When you reach the line with "A variant with" in the data below, begin printing lines exactly, and stop once the line with "E45->L came out" has been printed.

### Extracted material
****************************************
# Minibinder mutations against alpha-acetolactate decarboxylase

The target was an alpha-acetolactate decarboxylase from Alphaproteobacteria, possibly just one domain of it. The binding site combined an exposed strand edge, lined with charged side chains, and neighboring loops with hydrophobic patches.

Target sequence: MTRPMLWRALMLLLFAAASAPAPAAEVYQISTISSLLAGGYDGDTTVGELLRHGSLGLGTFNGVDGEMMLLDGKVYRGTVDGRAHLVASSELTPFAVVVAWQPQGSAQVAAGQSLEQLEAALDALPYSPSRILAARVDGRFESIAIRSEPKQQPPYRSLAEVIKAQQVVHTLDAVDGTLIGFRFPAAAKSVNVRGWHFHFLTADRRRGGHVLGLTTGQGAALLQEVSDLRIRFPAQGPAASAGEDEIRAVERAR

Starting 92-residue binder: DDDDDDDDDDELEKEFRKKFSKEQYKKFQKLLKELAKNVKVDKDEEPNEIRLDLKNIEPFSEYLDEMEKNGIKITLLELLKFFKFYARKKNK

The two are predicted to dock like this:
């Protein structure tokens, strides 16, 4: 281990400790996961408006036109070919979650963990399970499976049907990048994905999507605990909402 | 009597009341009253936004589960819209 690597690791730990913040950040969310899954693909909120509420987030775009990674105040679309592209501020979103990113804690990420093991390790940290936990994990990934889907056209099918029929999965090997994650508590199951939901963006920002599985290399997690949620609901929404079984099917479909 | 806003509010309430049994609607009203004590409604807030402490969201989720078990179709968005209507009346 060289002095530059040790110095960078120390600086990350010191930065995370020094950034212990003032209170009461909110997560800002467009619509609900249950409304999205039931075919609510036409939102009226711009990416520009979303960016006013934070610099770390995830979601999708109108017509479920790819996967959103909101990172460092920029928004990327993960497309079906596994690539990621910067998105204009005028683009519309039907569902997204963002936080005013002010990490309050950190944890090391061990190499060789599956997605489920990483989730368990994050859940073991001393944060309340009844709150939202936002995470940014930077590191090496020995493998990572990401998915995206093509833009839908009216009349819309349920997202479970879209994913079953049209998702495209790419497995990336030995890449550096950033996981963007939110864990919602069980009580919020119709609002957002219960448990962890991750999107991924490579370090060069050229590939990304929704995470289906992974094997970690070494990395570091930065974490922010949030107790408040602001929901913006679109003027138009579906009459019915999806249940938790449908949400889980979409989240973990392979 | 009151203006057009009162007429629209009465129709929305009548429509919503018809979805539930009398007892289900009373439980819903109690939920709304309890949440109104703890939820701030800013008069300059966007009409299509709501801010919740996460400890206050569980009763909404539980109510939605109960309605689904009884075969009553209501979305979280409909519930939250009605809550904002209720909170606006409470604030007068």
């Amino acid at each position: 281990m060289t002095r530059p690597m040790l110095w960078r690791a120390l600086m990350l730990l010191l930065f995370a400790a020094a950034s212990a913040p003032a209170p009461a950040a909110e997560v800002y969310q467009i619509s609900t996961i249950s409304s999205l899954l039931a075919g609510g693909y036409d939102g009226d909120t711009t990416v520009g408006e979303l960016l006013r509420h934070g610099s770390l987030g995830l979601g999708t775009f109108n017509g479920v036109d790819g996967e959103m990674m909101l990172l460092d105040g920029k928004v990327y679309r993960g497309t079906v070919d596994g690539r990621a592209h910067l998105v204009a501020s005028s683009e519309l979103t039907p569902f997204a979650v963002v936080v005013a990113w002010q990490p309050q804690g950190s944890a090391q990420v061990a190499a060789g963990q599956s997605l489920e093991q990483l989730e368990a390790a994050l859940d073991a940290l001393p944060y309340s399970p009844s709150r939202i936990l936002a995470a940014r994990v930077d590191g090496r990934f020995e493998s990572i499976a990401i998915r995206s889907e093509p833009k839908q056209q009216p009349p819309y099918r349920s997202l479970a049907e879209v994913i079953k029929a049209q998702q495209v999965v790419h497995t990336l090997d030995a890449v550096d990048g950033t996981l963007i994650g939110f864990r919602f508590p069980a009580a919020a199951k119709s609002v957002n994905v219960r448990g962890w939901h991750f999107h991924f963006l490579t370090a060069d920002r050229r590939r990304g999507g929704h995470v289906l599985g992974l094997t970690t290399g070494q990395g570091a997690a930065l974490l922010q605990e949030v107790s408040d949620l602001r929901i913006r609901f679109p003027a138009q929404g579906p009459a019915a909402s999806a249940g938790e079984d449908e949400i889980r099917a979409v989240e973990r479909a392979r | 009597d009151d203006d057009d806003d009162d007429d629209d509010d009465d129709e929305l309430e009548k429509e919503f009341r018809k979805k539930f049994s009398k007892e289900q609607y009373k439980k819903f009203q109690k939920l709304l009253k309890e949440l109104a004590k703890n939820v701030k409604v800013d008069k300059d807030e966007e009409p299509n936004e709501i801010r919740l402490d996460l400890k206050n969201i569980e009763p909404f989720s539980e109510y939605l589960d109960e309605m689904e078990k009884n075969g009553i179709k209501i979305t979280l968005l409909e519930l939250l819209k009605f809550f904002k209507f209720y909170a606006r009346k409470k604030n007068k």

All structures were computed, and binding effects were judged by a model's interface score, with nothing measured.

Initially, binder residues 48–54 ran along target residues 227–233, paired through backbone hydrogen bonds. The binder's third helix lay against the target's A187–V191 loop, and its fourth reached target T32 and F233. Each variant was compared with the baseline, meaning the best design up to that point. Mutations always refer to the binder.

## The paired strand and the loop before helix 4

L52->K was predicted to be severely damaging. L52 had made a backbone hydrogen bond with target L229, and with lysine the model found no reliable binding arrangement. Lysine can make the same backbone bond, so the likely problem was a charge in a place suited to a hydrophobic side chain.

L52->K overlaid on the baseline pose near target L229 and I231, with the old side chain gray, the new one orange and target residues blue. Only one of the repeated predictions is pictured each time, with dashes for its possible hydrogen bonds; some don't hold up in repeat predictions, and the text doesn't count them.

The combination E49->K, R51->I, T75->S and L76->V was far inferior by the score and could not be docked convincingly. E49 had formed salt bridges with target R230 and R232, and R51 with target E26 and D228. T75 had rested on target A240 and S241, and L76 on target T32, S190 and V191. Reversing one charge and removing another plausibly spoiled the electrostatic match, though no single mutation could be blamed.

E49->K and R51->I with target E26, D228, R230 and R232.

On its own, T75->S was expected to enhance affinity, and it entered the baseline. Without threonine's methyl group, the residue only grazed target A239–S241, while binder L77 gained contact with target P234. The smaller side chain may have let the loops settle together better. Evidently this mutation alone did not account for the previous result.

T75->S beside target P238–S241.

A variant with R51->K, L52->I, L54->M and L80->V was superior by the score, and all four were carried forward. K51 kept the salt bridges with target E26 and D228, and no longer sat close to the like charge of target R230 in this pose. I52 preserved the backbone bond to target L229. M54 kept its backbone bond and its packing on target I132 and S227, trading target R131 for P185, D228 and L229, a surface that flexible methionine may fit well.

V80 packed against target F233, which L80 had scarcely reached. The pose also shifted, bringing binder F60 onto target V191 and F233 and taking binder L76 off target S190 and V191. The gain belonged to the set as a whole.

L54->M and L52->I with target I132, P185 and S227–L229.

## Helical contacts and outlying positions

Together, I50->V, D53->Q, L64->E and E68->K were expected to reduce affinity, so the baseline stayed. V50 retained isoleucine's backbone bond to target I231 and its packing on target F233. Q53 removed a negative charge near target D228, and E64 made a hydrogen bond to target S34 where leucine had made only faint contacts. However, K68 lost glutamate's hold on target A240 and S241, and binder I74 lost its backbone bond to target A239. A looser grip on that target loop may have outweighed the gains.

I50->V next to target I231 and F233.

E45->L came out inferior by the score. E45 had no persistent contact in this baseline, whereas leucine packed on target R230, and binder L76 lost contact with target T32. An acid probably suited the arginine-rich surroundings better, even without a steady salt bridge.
****************************************
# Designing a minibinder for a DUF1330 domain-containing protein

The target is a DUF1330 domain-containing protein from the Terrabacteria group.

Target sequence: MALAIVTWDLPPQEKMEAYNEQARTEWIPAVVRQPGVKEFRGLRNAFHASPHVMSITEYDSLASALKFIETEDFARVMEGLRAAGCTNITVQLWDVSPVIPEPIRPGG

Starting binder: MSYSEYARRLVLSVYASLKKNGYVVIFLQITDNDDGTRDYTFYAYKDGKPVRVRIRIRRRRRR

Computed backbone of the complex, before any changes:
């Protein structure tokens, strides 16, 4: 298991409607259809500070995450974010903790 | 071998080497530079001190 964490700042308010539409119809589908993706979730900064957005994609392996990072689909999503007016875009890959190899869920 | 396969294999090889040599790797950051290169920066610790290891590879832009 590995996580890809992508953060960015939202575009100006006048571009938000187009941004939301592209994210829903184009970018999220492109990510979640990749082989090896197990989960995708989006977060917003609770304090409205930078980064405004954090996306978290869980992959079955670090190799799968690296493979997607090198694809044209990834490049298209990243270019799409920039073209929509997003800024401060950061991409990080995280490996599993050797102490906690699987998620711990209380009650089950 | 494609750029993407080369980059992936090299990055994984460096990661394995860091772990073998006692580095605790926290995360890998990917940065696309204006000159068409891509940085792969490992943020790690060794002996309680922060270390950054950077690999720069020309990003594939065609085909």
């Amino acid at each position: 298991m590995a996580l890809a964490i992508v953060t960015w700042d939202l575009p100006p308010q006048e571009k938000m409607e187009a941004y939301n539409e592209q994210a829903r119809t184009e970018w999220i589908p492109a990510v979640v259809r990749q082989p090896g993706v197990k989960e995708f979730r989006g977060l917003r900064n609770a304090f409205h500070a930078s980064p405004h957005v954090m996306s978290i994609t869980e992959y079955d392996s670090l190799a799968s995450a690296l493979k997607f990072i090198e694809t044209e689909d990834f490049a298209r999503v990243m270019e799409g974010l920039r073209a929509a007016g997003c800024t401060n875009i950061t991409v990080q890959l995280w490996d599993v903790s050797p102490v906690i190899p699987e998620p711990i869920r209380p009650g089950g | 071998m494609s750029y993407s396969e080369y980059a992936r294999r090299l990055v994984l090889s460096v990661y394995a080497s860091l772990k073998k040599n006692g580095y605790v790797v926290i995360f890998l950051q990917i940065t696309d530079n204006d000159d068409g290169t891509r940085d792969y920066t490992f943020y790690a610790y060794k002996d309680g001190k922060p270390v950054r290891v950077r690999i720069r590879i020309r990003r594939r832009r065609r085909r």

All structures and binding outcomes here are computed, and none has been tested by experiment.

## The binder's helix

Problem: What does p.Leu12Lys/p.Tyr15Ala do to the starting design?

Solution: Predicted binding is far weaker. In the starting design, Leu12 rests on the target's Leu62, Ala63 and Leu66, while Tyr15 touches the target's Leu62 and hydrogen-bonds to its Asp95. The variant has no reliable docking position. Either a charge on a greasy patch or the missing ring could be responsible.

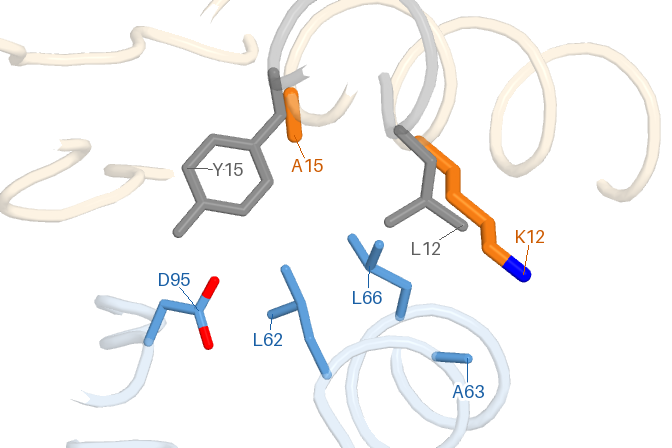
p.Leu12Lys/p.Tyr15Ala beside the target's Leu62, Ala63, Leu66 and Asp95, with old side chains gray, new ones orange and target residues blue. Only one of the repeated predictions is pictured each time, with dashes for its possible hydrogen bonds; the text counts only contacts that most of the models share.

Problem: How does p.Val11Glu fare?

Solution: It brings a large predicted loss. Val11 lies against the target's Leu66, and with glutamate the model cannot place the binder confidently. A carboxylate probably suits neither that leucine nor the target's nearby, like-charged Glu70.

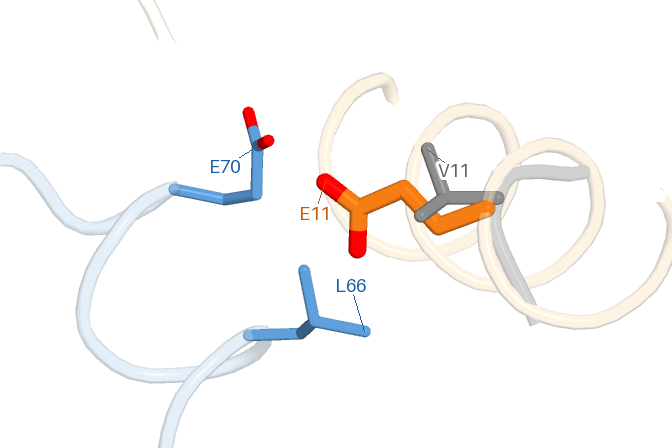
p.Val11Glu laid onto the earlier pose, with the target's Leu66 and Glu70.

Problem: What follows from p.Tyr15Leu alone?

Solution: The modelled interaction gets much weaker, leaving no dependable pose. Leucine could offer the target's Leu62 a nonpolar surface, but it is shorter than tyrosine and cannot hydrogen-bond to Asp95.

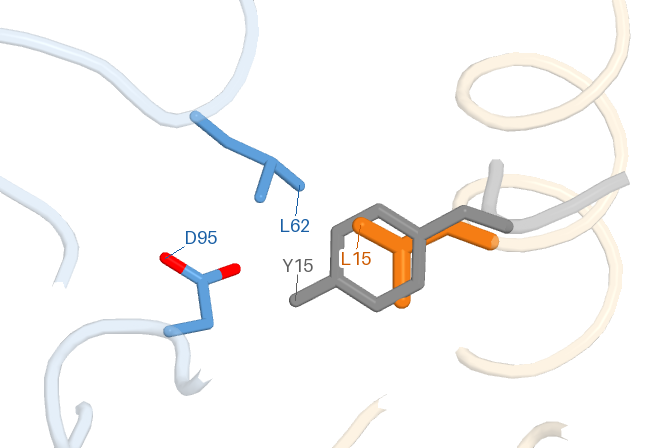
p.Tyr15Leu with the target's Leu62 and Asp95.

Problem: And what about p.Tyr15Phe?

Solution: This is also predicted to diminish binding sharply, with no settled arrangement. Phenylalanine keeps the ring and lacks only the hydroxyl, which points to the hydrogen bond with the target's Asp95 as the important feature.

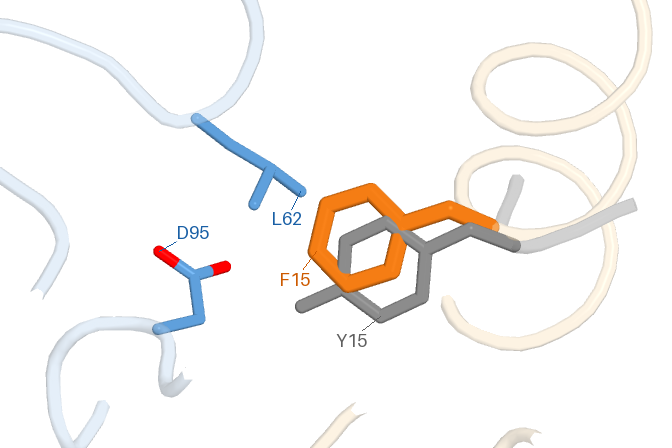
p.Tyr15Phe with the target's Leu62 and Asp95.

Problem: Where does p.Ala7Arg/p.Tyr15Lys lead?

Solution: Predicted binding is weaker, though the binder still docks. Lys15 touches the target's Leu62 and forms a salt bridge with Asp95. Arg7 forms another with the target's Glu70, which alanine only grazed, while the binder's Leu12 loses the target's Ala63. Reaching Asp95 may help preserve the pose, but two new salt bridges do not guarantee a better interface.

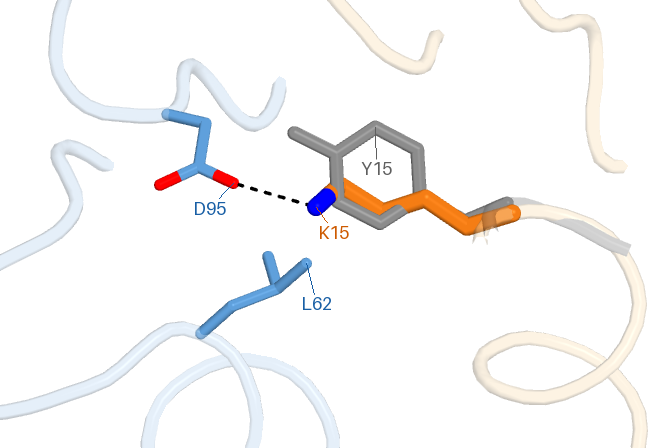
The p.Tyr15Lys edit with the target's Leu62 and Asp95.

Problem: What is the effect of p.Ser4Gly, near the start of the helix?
****************************************
### Answer area
A variant with R51->K, L52->I, L54->M and L80->V was superior by the score, and all four were carried forward. K51 kept the salt bridges with target E26 and D228, and no longer sat close to the like charge of target R230 in this pose. I52 preserved the backbone bond to target L229. M54 kept its backbone bond and its packing on target I132 and S227, trading target R131 for P185, D228 and L229, a surface that flexible methionine may fit well.

V80 packed against target F233, which L80 had scarcely reached. The pose also shifted, bringing binder F60 onto target V191 and F233 and taking binder L76 off target S190 and V191. The gain belonged to the set as a whole.

L54->M and L52->I with target I132, P185 and S227–L229.

## Helical contacts and outlying positions

Together, I50->V, D53->Q, L64->E and E68->K were expected to reduce affinity, so the baseline stayed. V50 retained isoleucine's backbone bond to target I231 and its packing on target F233. Q53 removed a negative charge near target D228, and E64 made a hydrogen bond to target S34 where leucine had made only faint contacts. However, K68 lost glutamate's hold on target A240 and S241, and binder I74 lost its backbone bond to target A239. A looser grip on that target loop may have outweighed the gains.

I50->V next to target I231 and F233.

E45->L came out inferior by the score. E45 had no persistent contact in this baseline, whereas leucine packed on target R230, and binder L76 lost contact with target T32. An acid probably suited the arginine-rich surroundings better, even without a steady salt bridge.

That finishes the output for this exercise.